Post-bop of the kind that could have been recorded any time in the past forty years.
John Eyles 2002
This is tenor saxophonist Ned Otter's first album as a leader. Prior to this, he served a long apprenticeship with George Coleman, including membership of Coleman's Octet and featuring on their album Danger High Voltage (another release on Two and Four). For So Little Time, Coleman repays the favour, joining Otter's band for three of the album's eight tracks. The band also includes two other long-term associates of Coleman's, Harold Mabern on piano and Billy Higgins on drums (in one of his last sessions before his death last May), plus relative newcomers Tom Kirkpatrick on trumpet and Daniel Vitale on bass.

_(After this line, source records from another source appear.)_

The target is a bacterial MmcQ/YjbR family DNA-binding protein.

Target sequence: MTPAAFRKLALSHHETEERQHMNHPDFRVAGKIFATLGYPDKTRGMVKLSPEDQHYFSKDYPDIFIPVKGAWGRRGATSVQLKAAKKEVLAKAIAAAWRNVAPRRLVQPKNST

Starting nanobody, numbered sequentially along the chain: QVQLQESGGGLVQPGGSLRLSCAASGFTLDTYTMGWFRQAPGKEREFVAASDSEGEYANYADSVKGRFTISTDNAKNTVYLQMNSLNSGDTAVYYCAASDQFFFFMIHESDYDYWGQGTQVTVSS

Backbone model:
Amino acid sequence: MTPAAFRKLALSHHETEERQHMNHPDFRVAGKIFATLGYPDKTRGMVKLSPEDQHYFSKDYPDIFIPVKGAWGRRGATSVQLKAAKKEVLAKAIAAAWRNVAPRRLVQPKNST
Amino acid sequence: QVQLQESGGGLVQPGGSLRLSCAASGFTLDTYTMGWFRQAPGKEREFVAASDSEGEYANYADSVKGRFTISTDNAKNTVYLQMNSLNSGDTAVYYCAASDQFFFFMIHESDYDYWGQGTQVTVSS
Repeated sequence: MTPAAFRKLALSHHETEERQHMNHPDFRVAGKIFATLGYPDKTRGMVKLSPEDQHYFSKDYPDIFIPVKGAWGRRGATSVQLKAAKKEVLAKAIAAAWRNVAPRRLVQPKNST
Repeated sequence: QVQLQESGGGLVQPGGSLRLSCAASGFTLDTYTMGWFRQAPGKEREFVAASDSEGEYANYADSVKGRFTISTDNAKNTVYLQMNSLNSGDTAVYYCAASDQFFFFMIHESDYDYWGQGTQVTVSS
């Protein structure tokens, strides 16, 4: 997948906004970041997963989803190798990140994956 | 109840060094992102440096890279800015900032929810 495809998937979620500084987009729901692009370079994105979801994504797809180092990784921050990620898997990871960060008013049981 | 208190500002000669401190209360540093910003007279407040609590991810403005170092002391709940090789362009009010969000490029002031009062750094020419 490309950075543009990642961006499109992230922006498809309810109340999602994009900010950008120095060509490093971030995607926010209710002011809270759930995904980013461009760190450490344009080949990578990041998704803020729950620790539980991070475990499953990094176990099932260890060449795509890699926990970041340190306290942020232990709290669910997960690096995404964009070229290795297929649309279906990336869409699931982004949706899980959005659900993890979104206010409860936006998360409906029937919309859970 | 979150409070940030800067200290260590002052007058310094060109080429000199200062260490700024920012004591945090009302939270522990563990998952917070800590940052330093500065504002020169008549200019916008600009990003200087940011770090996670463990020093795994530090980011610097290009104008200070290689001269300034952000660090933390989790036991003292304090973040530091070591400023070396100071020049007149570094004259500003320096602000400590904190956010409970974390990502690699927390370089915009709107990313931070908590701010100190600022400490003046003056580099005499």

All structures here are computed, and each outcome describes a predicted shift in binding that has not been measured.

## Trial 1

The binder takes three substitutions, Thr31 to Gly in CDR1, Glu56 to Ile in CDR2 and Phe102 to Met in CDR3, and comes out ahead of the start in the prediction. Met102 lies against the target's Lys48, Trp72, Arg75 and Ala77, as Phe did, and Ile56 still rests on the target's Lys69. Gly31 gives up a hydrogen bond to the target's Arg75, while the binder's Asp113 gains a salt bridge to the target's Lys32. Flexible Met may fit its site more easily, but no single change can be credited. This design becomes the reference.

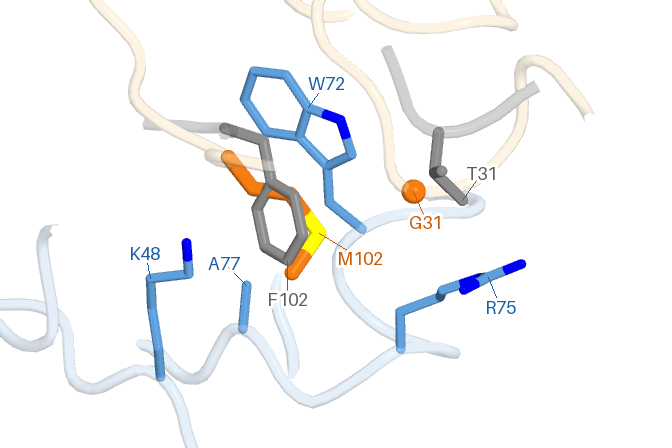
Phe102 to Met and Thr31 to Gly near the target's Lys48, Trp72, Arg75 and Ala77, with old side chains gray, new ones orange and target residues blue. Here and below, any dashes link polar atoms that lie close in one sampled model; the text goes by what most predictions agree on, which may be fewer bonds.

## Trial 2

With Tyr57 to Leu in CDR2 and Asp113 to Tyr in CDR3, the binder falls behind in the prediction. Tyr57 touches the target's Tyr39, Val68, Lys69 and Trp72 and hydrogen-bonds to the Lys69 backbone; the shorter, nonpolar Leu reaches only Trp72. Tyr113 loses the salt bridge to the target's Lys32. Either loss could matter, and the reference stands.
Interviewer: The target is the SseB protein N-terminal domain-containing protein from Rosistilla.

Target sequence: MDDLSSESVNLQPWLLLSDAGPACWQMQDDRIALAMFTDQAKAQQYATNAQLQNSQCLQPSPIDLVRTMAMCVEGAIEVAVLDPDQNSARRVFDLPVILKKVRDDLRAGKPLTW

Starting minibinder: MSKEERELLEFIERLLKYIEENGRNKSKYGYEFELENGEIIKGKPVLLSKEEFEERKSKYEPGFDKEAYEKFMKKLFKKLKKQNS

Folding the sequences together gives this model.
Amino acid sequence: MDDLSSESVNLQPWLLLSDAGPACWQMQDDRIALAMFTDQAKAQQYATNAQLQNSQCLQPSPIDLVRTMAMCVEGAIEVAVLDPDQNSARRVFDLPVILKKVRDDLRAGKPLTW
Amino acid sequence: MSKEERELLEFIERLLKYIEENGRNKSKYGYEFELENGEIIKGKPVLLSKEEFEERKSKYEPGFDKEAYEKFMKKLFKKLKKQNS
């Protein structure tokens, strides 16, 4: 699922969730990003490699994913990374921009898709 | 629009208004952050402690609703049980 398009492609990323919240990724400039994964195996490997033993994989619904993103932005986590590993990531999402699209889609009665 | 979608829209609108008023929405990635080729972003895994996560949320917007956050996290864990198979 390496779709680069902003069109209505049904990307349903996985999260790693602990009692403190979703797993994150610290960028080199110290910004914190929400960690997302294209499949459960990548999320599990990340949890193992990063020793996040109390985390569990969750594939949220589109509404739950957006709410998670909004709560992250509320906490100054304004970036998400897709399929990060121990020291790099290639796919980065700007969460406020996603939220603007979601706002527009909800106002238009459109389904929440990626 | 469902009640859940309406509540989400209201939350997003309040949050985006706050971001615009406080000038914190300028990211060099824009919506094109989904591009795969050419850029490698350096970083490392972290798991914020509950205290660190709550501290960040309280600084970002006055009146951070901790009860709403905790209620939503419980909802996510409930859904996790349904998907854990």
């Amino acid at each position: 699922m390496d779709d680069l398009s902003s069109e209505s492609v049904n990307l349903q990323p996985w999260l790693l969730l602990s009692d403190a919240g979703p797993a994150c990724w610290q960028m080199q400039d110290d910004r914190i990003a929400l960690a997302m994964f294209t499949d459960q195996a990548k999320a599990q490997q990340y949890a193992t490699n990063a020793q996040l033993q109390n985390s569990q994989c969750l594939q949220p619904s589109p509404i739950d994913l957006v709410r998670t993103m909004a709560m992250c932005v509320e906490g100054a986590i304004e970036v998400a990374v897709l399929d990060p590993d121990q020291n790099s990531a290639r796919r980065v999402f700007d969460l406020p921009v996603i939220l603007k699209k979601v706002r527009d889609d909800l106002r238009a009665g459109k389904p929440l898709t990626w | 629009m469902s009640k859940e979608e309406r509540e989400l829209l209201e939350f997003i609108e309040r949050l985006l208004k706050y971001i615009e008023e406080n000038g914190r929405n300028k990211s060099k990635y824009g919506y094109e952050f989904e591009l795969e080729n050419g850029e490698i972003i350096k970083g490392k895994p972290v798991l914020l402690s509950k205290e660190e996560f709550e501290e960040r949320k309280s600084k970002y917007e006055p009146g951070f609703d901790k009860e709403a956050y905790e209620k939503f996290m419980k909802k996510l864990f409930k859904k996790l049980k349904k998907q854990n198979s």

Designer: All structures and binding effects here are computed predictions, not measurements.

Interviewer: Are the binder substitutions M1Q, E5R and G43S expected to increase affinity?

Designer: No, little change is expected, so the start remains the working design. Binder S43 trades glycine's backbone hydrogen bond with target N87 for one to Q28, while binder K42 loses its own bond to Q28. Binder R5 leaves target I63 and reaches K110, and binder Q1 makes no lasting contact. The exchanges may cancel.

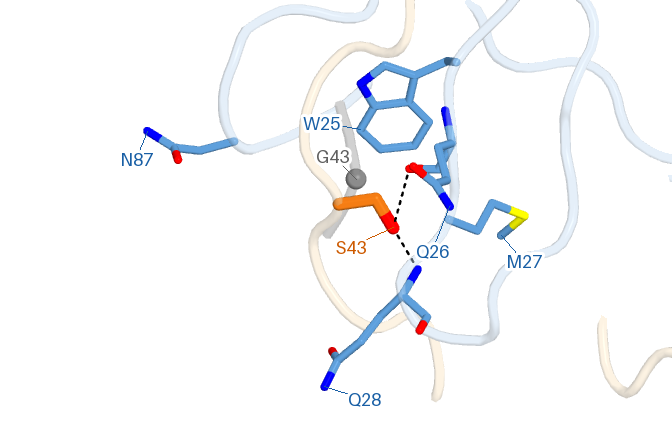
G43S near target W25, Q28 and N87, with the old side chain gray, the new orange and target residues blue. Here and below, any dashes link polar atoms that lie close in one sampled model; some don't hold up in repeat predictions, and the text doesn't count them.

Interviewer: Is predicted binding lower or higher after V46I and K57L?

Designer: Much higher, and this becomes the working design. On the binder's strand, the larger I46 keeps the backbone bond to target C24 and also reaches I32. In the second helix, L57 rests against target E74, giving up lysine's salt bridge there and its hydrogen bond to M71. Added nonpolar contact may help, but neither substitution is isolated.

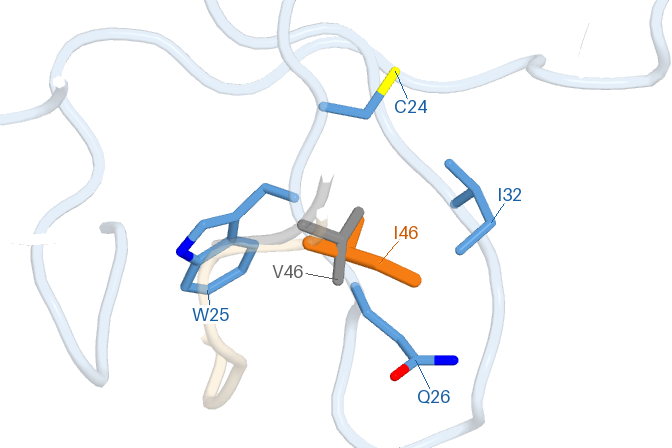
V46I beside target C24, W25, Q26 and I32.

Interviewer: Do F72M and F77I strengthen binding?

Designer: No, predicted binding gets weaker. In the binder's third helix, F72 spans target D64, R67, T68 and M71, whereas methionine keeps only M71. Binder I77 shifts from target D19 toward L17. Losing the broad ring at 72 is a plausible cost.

The music is classic post-bop of the kind that could have been recorded any time in the past forty years. It wouldn't have sounded out of place on Blue Note in the sixties (it even has Rudy Van Gelder as the recording engineer). All of the tracks, including five Otter originals, put the focus primarily on the soloists. Every member acquits himself well, although Mabern and Higgins jointly manage to steal the limelight, adding drive and panache to the band. Otter reveals his true class by matching Coleman admirably. On "The Right To Know", Coleman lays down a fine solo, only to have it bettered by a rapid-fire tour-de-force from Otter. By comparison, Kirkpatrick rather suffers by being recorded too far back in the mix. Otter is featured at length on the ballad "Funny", which showcases his exquisitely mellow tone and impeccably timed phrasing.
This album will not set the world alight, but it does contain some excellent playing and will supply many long hours of listening pleasure. A debut to be proud of.